Cancer is a leading cause of death worldwide. All major tumor suppressors and oncogenes are now recognized to have fundamental connections with metabolic pathways. A hallmark feature of cancer cells is a reprogramming of their metabolism even when nutrients are available. Increasing evidence indicates that most cancer cells rely on mitochondrial metabolism to sustain their energetic and biosynthetic demands.
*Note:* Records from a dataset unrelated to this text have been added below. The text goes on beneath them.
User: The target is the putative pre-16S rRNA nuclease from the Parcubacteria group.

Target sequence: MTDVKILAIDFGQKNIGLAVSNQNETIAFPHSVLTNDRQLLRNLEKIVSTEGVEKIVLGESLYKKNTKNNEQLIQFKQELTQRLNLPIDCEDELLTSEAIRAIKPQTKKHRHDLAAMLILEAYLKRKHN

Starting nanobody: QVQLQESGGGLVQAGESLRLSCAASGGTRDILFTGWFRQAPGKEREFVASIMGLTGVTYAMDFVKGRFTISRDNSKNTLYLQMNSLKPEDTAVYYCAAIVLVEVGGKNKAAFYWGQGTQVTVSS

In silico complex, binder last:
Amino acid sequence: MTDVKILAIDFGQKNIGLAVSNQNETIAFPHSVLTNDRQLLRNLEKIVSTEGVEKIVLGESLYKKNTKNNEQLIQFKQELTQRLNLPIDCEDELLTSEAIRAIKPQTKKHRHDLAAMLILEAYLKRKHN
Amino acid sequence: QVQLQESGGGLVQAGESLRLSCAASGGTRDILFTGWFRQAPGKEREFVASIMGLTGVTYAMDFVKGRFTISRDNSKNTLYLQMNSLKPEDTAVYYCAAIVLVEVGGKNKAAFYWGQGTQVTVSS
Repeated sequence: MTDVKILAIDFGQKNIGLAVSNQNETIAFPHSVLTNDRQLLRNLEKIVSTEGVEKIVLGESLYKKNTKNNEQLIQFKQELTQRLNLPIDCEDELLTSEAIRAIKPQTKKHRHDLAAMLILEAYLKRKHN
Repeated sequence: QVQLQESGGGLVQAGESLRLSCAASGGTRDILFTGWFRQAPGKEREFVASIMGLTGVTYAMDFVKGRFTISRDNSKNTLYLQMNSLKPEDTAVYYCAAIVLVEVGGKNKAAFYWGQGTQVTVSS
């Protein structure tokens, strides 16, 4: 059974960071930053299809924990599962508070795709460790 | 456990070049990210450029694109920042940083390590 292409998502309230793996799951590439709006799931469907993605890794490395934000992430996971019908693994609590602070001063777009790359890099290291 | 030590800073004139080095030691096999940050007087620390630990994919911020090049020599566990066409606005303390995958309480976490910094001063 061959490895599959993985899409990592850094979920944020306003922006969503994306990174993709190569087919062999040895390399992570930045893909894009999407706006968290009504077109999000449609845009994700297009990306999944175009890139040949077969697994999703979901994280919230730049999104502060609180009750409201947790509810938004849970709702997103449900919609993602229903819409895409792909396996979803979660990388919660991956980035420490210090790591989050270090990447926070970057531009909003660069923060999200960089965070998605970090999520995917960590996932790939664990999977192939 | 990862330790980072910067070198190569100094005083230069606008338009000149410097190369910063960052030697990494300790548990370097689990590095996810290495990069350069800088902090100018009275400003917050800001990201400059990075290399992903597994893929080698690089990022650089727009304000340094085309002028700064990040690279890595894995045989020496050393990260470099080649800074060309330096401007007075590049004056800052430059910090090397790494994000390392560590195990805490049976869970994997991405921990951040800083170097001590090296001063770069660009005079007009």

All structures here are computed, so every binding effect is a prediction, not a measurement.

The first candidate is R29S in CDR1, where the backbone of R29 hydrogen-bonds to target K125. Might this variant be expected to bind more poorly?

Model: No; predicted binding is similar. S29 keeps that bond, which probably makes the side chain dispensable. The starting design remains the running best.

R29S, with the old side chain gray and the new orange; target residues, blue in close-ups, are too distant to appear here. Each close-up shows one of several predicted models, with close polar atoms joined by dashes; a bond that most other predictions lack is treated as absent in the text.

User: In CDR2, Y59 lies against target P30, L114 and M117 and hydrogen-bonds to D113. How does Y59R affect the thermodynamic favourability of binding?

Mitochondria are functionally and physically coupled to the endoplasmic reticulum (ER), the major calcium (Ca^2 +) storage organelle in mammalian cells, through special domains known as mitochondria-ER contact sites (MERCS). In this domain, the release of Ca^2 + from the ER is mainly regulated by inositol 1,4,5-trisphosphate (IP3) receptors (IP3Rs), a family of Ca^2 + release channels activated by the ligand IP3. IP3R mediated Ca^2 + release is transferred to mitochondria through the mitochondrial Ca^2 + uniporter (MCU). Once in the mitochondrial matrix, Ca^2 + activates several proteins that stimulate mitochondrial performance. The role of IP3R and MCU in cancer, as well as the other proteins that enable the Ca^2 + communication between these two organelles is just beginning to be understood. Here, we describe the function of the main players of the ER mitochondrial Ca^2 + communication and discuss how this particular signal may contribute to the rise and development of cancer traits.

癌症是世界范围内的主要死亡原因。所有主要的肿瘤抑制基因和癌基因现在都被认为与代谢途径有基本的联系。癌细胞的一个标志性特征是即使在有营养物质的情况下也会对它们的新陈代谢进行重新编程。越来越多的证据表明，大多数癌细胞依靠线粒体代谢来维持其能量和生物合成需求。线粒体通过称为线粒体-ER 接触位点 (MERCS) 的特殊结构域在功能上和物理上与哺乳​​动物细胞中主要的钙 (Ca ^{2  + ) 储存细胞器内质网 (ER) 耦合。}在该域中，Ca ^{2  +}来自 ER 的主要受肌醇 1,4,5-三磷酸 (IP3) 受体 (IP3Rs) 调节，这是一个由配体 IP3 激活的 Ca ^{2  +}释放通道家族。IP3R 介导的 Ca ^{2  +}释放通过线粒体 Ca ^{2  +}单向转运体 (MCU) 转移到线粒体。一旦进入线粒体基质，Ca ^{2  +}就会激活几种刺激线粒体性能的蛋白质。IP3R 和 MCU 在癌症中的作用，以及使这两个细胞器之间的 Ca ^{2  +}通信成为可能的其他蛋白质才刚刚开始被理解。在这里，我们描述了 ER 线粒体 Ca ^{2  +主要参与者的功能}交流并讨论这种特殊信号如何促进癌症特征的产生和发展。